An MRI scan can be valuable for detecting space-occupying lesions as the cause of TTS.6 Moreover, MRI can also be helpful for identifying or ruling out concomitant pathologies such as plantar fasciitis. In our study, MRI was performed in 40% of the nonsurgical group and 55% of the surgical group patients. In the present study, every patient who was clinically diagnosed with TTS received a US-guided injection. Therefore, US imaging of the tarsal tunnel was already performed along with the injections and this alleviated the need for additional imaging. It is worth noting that significantly more patients in the nonsurgical group had MRI findings of plantar fasciitis compared with the surgical group (38% versus 11%, respectively; P = .009). This finding underlines the importance of considering plantar fasciitis in differential diagnosis and identifying it as a pathology that can be found along with TTS. In the surgical group, four patients had space-occupying lesions in the tarsal tunnel including accessory flexor digitorum longus (two patients), ganglion cyst (one patient), and exostosis (one patient). Although MRI can confirm the presence of space-occupying lesions, PTN may appear normal on imaging when no specific focal masses are present in the tarsal tunnel.17 Additional MRI findings such as focal fatty atrophy of the abductor digit minimi, may suggest entrapment of the first branch of the lateral plantar nerve (Baxter’s neuropathy).18 We do not routinely order MRI for evaluation of tarsal tunnel syndrome. Ultrasound imaging during injection into the tarsal tunnel can be sufficient to suggest plantar fascia involvement which occasionally leads to further advanced imaging prior to surgical treatment.

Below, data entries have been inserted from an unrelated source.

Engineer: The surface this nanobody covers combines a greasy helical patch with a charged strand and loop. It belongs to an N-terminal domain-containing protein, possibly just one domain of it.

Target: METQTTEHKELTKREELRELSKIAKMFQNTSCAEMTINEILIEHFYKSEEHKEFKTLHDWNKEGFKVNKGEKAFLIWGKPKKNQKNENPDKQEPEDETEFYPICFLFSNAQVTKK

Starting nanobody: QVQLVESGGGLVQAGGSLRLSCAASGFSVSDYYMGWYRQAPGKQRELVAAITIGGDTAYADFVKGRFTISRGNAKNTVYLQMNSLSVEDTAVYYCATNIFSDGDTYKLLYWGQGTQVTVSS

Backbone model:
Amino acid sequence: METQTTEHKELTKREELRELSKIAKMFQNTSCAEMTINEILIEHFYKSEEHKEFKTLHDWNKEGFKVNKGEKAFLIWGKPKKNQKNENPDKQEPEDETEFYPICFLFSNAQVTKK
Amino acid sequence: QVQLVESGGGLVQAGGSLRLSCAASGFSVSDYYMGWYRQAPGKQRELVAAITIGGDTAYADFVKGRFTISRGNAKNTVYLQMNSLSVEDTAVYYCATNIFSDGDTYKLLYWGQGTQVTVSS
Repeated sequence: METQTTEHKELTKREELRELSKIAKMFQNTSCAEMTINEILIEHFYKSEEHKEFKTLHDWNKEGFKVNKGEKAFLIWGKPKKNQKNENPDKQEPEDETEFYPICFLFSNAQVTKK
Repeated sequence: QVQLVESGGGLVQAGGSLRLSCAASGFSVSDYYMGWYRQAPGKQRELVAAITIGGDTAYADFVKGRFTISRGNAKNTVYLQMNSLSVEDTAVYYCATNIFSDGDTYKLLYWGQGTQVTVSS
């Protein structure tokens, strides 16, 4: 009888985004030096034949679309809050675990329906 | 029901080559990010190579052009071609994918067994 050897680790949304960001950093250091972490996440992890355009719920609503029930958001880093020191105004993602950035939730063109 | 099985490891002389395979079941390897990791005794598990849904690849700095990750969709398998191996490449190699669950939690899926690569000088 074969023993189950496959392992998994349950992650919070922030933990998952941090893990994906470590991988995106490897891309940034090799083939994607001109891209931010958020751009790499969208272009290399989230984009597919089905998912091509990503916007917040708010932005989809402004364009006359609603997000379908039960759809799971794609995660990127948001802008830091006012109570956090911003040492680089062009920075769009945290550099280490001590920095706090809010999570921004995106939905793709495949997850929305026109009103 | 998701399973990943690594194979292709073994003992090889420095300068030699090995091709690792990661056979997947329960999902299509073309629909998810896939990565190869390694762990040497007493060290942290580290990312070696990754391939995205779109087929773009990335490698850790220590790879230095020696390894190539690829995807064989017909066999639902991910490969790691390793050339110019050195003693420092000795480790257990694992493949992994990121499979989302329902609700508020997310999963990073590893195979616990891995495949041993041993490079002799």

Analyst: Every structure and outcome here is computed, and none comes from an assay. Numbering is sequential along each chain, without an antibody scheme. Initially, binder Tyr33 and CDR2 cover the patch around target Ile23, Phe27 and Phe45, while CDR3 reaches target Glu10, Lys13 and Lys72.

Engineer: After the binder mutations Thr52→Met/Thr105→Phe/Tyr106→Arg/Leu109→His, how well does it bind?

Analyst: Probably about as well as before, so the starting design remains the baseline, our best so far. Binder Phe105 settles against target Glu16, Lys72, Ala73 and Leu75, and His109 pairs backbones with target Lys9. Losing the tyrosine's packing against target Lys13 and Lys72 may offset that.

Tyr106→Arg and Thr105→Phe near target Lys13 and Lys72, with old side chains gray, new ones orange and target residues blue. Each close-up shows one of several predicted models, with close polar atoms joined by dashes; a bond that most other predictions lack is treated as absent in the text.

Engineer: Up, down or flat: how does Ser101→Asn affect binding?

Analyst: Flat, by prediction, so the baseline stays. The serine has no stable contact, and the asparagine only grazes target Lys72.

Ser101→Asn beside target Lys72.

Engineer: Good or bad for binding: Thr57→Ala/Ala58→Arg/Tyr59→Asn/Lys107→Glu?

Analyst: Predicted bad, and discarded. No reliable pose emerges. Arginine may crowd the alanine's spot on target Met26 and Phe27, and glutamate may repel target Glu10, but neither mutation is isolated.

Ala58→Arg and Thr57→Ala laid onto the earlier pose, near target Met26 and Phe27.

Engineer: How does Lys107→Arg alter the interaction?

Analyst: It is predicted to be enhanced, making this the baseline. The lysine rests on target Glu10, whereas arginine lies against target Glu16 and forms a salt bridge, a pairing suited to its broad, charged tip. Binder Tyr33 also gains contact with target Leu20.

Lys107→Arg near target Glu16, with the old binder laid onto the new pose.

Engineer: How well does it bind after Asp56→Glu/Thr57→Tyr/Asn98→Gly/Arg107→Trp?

The present study had some weaknesses that are inherent to the retrospective study design. The patients in the nonsurgical group were not followed regularly for a standard time period after the injections, and the outcomes of surgical TTR were not evaluated using standard scoring systems. However, including a large number of patients with TTS, a standard US-guided injection protocol, and having a group of surgically treated patients after injections for comparison were the strengths of this investigation.

CONCLUSION

The current study suggests that TTS is more commonly seen in women. The US-guided injection of anesthetics with corticosteroids into the tarsal tunnel can be a safe and effective nonsurgical treatment option for patients with TTS. Our results indicate that nonsurgical treatment may more commonly fail in younger patients. In patients who fail to respond to nonsurgical treatment, TTR may provide for the complete resolution of signs and symptoms in the majority of the cases.


Authors’ contributions

KA, preparation of the outline, data collection, manuscript writing, preparation of the tables and figures; BS, data collection, manuscript reviewing and editing; JP, preparation of the tables and figures, manuscript reviewing and editing; VP and TC, manuscript writing, reviewing and editing; JP, preparation of the outline, manuscript writing, reviewing and editing.

Conflict of Interest Statement

The authors have no conflicts of interest to declare.

Funding Statement

This research received no specific grant from any funding agency in the public, commercial, or not-for-profit sectors.